I would be surprised if it takes you more than an hour or so to get it all working. It is really easy. And you should be able to do all your initial work on the free tier, so it will only start costing you money when you start using it heavily.
 
That is not what the Rackspace pricing page says.

Sorry, I misspoke (or miswrote?). RS charges for storage and bandwidth, but the bandwidth is only if you use CDN, while the OP indiced they their files to be private, so no CDN.
 
S3 is just object storage. You can see it like an almost infinite database in the cloud where you put and get objects securely. You can put and get them, or the client's browser can get them. You can put and get them using signed URL's, so that your webpage will just have a link to the file, with a URL signed with a temporary access key and when the person click on the link, it will download the file directly from S3 to the person's PC or phone or whatever.

I have a virtual file system where the files are (mostly tif and some pdfs) are stored in password protected zip files between 100MB-300MB, so after a document search when the link is selected the files are to be extracted, converted to pdf if necessary and then streamed via the browser. This architecture was a reasonable compromise between storing 2 million files on a filesystem, or storing them in a database.

I could convert tif files to pdf, but with +2 million files of which only 0.5% could ever be accessed I would prefer to convert on the fly, as well as keep them in of 9000-20000 managable archives.
 
OK, that adds some extra complications. In that case you probably want to host the web application that does the extraction and conversion close to the data, so this could be an option: http://aws.amazon.com/net/ using Elastic Beanstalk. You can still store the zip files in S3 and then when one is needed, get it from S3 in your asp.net application, extract, convert and serve.

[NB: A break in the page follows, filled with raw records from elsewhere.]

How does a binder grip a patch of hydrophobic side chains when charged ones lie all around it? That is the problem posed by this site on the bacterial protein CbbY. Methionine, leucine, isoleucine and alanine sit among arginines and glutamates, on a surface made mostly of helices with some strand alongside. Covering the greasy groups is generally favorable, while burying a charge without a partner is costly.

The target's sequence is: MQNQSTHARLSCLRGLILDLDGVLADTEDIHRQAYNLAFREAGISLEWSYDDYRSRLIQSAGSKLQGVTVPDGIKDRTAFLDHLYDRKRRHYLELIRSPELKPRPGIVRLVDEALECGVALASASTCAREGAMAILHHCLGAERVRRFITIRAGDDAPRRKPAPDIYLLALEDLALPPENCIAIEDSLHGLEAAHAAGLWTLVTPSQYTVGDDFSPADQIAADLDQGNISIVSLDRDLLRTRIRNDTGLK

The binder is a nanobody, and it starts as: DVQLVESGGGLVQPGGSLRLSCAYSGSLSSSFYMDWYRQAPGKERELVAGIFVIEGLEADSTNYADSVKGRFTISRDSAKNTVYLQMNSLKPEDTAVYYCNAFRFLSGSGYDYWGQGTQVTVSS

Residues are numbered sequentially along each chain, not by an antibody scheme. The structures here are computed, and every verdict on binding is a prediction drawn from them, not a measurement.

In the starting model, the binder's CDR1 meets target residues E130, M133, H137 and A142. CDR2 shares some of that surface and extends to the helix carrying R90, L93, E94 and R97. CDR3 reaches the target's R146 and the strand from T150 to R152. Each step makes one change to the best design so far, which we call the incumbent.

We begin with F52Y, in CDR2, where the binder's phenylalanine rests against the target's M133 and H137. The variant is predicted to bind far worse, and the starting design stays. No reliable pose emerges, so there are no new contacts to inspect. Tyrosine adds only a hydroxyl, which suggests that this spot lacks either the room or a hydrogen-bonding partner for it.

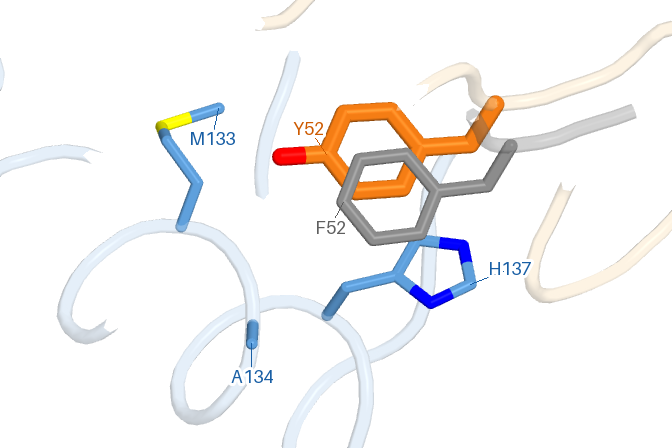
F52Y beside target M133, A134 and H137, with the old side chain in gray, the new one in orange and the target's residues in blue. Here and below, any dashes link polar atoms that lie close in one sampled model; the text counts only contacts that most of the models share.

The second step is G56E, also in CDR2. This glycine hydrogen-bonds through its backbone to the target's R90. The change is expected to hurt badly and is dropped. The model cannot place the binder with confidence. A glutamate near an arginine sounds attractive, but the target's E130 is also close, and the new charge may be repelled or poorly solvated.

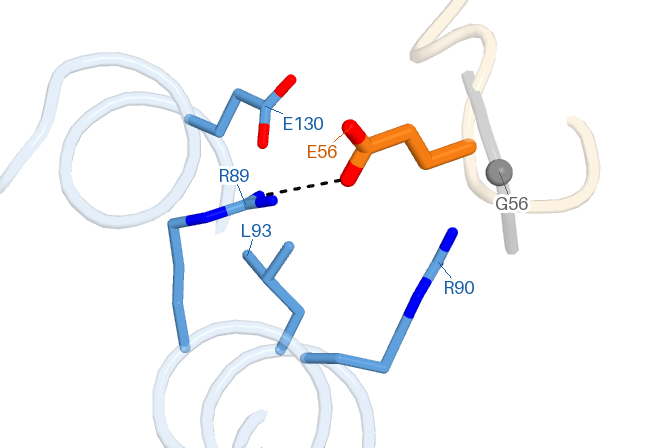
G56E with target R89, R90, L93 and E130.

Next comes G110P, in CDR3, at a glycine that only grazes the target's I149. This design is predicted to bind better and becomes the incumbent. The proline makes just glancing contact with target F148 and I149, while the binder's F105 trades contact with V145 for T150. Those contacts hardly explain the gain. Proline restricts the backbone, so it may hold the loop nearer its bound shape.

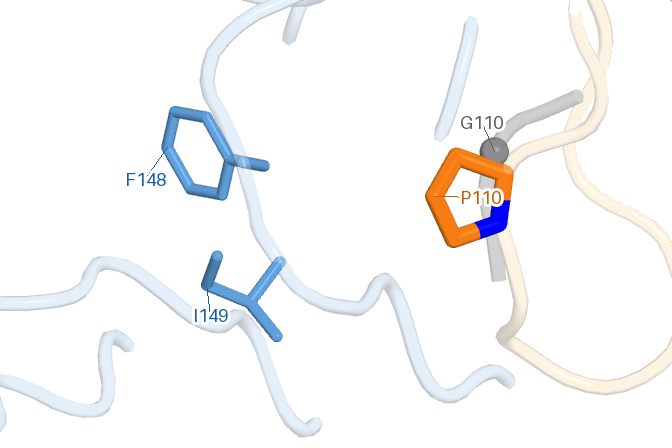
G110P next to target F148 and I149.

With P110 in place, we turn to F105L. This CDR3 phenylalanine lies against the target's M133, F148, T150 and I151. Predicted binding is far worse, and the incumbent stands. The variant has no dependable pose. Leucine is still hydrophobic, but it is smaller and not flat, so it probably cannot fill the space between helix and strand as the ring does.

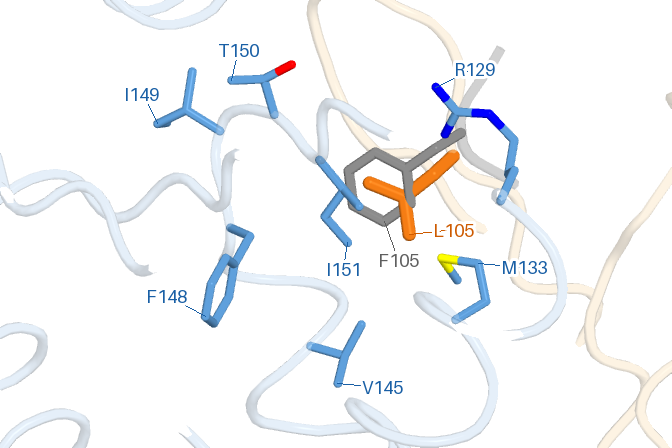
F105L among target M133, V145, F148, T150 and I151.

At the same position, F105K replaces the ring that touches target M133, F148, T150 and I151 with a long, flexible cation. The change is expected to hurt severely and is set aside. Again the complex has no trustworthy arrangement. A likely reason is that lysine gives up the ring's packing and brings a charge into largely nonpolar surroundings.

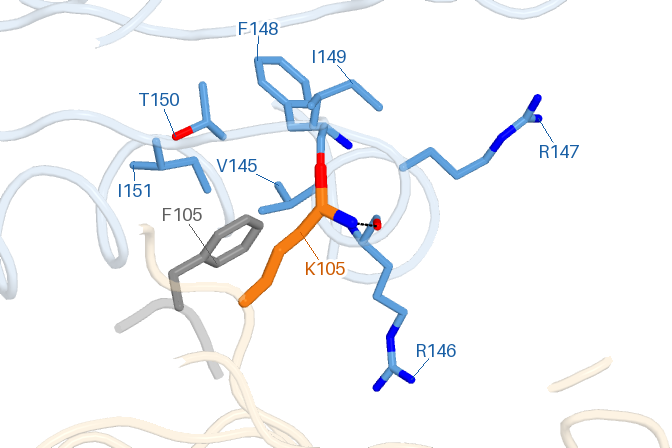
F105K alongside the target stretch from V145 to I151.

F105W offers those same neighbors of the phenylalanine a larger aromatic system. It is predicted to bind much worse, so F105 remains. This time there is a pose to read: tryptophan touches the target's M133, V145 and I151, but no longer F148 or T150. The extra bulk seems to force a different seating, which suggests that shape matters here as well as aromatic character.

One option if you want to be more reliable is put the extracted/converted pdf file back in S3 in a different bucket with an expiry time and serve that link to the user, so then the user can download the file at whatever speed his internet connection can handle, even it it takes a couple of hours, without tying up resources in your asp.net application. And the expiry time for the file means it will be cleaned up automatically. And again, you can sign the URL as mentioned above so that only that user can download his file that you have generated for him.
 
I would get Google drive with the 1TB space for $9.99

Fr me its the best file cloud service out there.